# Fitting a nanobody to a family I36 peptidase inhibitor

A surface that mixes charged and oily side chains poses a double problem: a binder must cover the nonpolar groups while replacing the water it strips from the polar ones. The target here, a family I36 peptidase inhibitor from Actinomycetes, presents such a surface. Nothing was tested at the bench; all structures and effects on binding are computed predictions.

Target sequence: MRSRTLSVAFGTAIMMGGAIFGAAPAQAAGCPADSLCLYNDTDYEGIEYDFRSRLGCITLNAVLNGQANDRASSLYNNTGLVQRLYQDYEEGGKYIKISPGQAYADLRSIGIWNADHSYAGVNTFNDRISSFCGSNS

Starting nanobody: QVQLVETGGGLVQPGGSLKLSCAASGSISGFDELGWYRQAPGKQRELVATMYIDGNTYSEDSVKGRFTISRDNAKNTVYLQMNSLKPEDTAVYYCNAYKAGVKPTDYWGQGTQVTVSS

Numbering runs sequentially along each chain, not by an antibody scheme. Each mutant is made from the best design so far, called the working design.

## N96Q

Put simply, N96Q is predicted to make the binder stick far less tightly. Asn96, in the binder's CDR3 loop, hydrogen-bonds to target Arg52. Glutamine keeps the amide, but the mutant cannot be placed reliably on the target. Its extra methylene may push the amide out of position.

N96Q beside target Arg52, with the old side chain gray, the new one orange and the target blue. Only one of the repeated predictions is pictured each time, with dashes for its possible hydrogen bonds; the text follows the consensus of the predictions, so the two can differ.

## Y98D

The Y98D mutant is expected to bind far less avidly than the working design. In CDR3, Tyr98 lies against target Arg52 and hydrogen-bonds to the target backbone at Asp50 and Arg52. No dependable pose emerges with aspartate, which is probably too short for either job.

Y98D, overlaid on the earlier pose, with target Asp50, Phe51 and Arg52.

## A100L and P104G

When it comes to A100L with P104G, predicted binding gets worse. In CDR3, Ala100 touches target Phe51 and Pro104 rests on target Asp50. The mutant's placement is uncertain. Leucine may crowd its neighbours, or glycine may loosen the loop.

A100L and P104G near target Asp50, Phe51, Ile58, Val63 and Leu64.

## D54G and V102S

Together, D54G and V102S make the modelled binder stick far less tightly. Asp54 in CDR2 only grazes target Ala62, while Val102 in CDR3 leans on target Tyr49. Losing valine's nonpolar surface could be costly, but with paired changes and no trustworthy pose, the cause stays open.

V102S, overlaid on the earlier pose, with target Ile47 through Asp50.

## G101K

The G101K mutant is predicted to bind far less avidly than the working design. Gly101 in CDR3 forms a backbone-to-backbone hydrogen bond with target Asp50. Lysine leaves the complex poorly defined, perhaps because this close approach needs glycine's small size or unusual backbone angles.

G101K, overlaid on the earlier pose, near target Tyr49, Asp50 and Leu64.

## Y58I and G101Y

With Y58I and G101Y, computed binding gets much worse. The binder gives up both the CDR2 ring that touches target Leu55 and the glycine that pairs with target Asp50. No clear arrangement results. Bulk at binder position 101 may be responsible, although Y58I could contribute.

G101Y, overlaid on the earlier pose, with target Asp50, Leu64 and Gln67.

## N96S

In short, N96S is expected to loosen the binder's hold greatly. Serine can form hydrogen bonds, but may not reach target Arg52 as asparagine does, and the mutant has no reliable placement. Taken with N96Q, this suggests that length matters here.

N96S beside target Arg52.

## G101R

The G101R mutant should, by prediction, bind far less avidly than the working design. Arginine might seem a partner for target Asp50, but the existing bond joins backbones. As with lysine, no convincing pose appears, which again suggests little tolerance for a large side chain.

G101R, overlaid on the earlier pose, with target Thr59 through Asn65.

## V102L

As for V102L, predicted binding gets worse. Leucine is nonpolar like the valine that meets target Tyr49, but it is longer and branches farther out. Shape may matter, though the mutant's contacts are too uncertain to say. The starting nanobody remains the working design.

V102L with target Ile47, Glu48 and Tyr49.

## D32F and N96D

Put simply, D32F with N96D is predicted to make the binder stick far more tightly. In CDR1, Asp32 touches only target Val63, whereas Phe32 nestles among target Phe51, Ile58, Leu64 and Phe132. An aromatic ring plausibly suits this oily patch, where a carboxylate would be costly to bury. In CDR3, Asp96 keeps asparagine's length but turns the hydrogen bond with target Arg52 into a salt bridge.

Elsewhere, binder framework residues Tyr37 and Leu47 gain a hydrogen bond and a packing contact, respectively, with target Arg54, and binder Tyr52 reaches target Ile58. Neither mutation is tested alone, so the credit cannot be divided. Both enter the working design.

⁂

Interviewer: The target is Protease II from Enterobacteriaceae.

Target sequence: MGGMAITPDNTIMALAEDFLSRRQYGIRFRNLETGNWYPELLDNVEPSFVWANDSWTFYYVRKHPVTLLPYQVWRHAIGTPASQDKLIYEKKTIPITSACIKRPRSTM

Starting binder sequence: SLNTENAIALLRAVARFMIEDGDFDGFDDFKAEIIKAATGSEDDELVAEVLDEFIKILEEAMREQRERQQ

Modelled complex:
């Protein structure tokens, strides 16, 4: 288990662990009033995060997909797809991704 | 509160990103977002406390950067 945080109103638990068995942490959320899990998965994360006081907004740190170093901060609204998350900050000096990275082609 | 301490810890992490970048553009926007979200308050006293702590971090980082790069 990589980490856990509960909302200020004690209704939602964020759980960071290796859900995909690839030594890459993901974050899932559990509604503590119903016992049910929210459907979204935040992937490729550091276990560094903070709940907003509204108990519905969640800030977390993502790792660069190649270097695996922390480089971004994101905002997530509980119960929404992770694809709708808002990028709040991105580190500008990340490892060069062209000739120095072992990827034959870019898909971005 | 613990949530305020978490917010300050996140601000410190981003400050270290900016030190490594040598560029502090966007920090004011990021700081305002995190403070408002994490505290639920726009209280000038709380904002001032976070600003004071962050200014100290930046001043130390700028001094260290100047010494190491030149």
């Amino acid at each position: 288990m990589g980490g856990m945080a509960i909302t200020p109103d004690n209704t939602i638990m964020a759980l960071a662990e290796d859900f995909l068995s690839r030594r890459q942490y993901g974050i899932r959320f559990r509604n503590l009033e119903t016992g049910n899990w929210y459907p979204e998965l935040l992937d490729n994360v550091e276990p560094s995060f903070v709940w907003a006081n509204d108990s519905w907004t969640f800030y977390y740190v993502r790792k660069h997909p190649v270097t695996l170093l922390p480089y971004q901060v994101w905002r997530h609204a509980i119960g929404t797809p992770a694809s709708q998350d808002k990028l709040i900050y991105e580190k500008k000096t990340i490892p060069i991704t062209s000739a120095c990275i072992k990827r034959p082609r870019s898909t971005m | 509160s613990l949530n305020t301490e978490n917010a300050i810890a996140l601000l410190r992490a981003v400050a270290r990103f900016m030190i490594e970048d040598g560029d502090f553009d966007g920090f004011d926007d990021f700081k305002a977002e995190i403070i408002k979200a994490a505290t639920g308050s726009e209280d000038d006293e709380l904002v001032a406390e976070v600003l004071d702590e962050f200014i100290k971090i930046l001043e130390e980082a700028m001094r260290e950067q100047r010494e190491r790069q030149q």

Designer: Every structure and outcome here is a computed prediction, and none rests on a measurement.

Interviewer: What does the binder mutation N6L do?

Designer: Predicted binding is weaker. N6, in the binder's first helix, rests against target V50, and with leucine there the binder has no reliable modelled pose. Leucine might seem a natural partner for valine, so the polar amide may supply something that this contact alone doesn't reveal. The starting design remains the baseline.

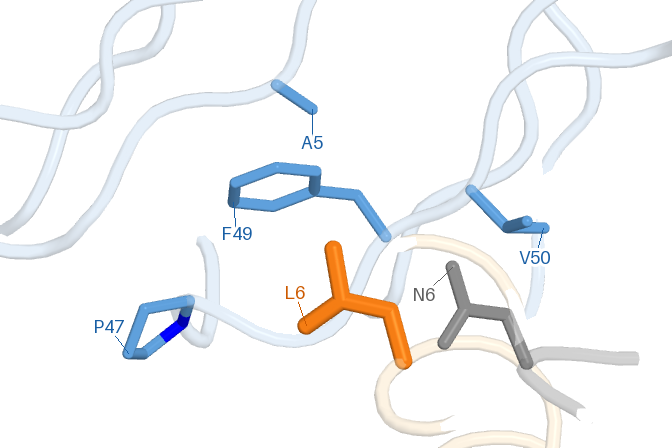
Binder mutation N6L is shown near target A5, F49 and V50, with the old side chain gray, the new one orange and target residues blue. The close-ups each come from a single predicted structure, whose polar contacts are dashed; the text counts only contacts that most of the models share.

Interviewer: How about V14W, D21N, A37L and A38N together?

⁂

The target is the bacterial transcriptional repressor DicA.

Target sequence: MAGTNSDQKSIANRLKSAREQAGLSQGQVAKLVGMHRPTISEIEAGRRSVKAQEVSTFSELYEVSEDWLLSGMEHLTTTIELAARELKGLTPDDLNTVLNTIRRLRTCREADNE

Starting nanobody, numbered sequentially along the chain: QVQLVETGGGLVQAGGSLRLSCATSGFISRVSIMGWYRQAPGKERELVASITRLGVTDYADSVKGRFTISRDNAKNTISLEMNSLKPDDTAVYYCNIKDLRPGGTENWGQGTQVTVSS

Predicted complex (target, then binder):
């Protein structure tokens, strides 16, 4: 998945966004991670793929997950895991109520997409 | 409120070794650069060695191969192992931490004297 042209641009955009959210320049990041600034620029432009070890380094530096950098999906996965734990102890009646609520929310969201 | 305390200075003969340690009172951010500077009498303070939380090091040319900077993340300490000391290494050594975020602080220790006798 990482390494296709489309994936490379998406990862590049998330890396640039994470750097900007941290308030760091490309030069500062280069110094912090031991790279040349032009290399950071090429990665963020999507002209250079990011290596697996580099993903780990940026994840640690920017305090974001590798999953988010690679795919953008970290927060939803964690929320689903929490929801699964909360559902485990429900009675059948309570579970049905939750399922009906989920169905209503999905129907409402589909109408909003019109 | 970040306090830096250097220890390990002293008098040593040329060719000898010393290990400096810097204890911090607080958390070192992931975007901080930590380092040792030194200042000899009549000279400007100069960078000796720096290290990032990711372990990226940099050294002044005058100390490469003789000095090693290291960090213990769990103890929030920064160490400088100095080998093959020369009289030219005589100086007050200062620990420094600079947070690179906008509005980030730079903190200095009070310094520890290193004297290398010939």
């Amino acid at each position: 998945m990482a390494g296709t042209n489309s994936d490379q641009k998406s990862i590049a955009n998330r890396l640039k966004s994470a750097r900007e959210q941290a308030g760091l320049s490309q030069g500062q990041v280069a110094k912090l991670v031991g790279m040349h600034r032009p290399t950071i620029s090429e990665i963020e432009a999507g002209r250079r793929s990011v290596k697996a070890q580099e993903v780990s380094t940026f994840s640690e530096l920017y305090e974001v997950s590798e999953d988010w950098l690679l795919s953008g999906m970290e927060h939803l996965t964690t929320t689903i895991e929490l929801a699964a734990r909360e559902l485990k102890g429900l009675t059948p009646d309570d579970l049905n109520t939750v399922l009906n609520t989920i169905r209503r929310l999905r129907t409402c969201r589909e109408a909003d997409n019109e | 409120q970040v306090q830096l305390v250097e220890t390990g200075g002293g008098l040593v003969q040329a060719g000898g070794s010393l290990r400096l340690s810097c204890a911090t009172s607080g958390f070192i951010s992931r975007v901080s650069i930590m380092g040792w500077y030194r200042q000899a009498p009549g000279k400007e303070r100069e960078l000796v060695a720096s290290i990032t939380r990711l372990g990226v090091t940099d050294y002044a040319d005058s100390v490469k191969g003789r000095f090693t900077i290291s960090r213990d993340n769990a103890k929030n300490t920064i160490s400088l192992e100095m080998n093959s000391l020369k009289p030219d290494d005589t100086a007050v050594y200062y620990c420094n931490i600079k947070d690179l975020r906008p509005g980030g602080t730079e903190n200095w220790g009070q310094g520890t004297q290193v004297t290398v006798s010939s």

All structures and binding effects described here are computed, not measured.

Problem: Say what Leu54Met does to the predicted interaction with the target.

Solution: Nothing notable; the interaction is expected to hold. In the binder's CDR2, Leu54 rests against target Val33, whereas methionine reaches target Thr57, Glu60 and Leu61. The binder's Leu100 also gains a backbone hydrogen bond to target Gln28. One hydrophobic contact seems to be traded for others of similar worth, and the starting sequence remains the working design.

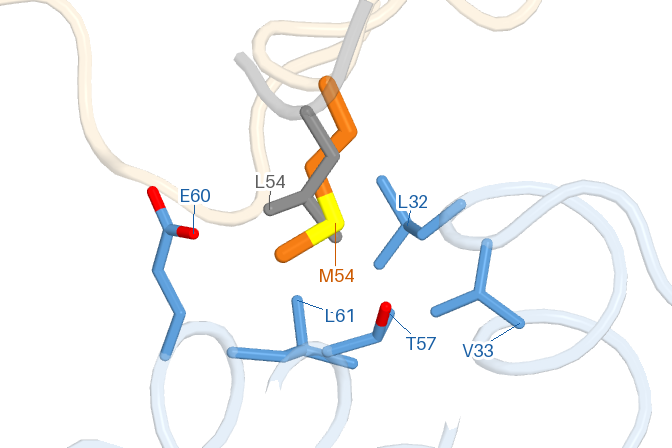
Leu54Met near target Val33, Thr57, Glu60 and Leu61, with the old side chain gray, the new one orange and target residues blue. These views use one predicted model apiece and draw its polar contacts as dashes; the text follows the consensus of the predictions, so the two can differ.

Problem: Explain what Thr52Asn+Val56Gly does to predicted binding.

⁂

In the records above, each line with the string "through" should be copied.

V102S, overlaid on the earlier pose, with target Ile47 through Asp50.
G101R, overlaid on the earlier pose, with target Thr59 through Asn65.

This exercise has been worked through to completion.